Throughout history there have been many incidences of cannibalism and dismemberment, from the Maori of New Zealand to Alferd Packer, Andrei Chikatilo, and Jeffrey Dahmer to name a few, without people associating these with a zombie apocalypse. Has society become so conditioned and fearful that the mere suggestion of a zombie apocalypse turns ordinary people into zombies willing to believe this is what’s happening? Or is it that our society has become so hardened to violence and gore that these recent incidences somehow seem funny to us, trivializing them as a zombie apocalypse?

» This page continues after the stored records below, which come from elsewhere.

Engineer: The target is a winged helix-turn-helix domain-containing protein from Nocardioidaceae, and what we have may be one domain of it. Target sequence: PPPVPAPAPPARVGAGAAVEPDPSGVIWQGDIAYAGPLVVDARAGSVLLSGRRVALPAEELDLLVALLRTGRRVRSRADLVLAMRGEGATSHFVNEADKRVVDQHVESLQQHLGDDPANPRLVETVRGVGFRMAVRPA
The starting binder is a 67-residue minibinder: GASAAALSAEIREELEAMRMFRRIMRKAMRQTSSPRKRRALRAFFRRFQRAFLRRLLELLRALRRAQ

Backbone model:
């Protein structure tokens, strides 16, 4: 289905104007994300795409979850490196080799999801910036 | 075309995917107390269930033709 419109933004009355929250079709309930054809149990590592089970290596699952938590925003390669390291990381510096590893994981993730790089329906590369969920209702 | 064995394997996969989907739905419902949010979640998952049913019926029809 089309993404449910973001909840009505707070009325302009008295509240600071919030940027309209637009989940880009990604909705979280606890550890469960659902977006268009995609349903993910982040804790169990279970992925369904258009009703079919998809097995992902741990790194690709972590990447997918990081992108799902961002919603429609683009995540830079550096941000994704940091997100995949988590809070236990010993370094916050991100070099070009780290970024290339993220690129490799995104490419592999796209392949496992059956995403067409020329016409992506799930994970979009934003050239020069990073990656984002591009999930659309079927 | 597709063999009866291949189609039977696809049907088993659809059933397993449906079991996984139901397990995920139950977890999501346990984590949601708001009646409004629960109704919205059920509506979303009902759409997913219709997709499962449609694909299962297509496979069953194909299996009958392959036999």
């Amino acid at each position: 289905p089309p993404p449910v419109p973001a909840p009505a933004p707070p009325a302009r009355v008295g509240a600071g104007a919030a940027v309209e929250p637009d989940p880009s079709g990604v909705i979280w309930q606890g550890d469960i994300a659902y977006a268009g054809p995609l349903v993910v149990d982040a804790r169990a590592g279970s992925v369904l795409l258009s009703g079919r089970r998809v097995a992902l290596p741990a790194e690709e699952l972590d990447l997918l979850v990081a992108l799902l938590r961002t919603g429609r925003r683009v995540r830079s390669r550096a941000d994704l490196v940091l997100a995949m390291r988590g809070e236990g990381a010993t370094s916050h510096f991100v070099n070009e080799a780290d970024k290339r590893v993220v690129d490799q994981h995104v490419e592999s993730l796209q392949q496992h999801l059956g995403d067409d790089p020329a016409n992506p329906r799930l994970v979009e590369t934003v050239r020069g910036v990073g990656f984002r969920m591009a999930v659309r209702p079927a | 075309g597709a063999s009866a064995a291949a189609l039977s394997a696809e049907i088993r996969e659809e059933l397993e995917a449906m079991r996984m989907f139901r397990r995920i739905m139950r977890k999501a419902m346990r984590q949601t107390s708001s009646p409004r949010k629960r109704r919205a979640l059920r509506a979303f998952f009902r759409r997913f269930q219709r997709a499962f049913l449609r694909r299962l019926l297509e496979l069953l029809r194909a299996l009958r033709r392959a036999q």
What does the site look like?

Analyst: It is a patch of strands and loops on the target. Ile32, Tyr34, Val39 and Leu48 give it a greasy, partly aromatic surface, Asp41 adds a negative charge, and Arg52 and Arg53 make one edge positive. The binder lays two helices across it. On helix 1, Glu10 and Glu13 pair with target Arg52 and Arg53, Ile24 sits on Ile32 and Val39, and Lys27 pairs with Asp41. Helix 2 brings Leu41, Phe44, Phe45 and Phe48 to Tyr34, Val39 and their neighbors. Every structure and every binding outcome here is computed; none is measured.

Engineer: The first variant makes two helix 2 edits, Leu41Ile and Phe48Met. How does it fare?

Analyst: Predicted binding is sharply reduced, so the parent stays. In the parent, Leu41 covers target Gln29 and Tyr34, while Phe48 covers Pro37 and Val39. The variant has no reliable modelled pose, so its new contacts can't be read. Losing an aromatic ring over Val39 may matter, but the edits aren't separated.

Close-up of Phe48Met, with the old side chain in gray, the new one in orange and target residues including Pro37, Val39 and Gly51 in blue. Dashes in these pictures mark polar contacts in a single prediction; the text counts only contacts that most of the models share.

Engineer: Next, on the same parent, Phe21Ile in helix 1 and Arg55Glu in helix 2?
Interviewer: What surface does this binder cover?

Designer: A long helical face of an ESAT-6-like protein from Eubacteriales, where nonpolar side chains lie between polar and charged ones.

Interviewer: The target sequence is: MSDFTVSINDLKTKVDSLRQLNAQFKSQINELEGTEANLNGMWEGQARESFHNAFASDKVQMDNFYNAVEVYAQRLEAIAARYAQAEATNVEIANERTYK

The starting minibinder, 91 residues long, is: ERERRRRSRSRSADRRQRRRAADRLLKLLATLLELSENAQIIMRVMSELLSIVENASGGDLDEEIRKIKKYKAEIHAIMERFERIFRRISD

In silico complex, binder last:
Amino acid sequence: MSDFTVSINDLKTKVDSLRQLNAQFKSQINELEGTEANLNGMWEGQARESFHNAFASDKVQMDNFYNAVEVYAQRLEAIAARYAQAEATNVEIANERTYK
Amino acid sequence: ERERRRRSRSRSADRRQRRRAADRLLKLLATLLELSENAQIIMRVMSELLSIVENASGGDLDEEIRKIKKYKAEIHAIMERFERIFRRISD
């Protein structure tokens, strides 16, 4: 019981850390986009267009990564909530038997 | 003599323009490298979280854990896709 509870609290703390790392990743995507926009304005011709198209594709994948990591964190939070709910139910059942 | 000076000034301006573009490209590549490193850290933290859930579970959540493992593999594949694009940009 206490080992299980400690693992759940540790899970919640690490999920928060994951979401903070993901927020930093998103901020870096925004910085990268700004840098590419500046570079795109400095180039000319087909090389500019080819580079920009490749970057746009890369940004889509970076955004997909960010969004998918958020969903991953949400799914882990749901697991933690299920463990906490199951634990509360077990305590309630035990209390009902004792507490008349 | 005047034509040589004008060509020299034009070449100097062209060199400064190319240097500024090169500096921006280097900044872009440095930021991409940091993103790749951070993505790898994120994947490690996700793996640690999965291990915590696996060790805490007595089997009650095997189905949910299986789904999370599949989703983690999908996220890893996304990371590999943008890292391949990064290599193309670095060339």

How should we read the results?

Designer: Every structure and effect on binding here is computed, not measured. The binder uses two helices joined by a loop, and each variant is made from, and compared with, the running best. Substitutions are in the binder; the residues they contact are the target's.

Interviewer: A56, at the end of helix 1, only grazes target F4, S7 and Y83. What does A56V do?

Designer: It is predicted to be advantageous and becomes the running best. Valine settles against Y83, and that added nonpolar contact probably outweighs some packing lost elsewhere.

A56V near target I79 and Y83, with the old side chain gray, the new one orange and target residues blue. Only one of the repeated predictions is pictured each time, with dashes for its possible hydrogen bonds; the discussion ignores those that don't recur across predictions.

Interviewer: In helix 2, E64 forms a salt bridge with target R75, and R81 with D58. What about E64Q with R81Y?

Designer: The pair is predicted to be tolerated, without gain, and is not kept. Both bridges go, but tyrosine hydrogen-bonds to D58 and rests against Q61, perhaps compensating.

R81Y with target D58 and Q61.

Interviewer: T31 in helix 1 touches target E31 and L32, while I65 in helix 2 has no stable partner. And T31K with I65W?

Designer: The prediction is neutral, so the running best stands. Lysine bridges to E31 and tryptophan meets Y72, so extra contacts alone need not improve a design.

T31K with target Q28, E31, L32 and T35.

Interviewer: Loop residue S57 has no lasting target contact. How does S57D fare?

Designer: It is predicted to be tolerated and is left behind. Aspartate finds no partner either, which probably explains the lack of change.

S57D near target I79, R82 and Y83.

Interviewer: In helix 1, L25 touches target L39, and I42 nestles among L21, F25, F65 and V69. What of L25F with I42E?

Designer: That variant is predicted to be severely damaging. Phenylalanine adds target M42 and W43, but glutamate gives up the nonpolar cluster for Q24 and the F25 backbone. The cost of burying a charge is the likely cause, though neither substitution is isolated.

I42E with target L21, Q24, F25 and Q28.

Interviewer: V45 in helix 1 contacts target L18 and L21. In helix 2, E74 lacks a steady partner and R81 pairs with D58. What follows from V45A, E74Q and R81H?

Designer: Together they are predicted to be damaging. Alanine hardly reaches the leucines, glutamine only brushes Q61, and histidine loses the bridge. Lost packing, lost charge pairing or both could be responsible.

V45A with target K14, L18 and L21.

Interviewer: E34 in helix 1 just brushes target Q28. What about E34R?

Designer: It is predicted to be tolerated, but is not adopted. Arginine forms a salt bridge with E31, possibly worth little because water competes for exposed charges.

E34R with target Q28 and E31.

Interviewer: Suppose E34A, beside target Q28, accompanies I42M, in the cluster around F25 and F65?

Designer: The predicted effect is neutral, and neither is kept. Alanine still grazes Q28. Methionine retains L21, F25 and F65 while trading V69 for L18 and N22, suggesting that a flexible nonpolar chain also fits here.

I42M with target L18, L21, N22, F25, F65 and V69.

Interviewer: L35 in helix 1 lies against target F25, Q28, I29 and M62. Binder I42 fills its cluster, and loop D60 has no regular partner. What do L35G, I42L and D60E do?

Will the dead rise from their graves and attack? Doubt it. But everywhere you go these days there are signs of the living dead among us…the mindless masses who fill their heads with useless entertainment to people so self-absorbed they’re unaware of the world around them. People are in despair—they’re angry, fearful, and paranoid. Alzheimer’s is becoming an epidemic, and the use of prescribed psychotropic medications continues to rise. Add polarization, a failing economy, chemtrails, HAARP, GMO foods, environmental pollutants and so on into the mix and we’re a ticking time bomb waiting to explode. But zombie apocalypse…probably not.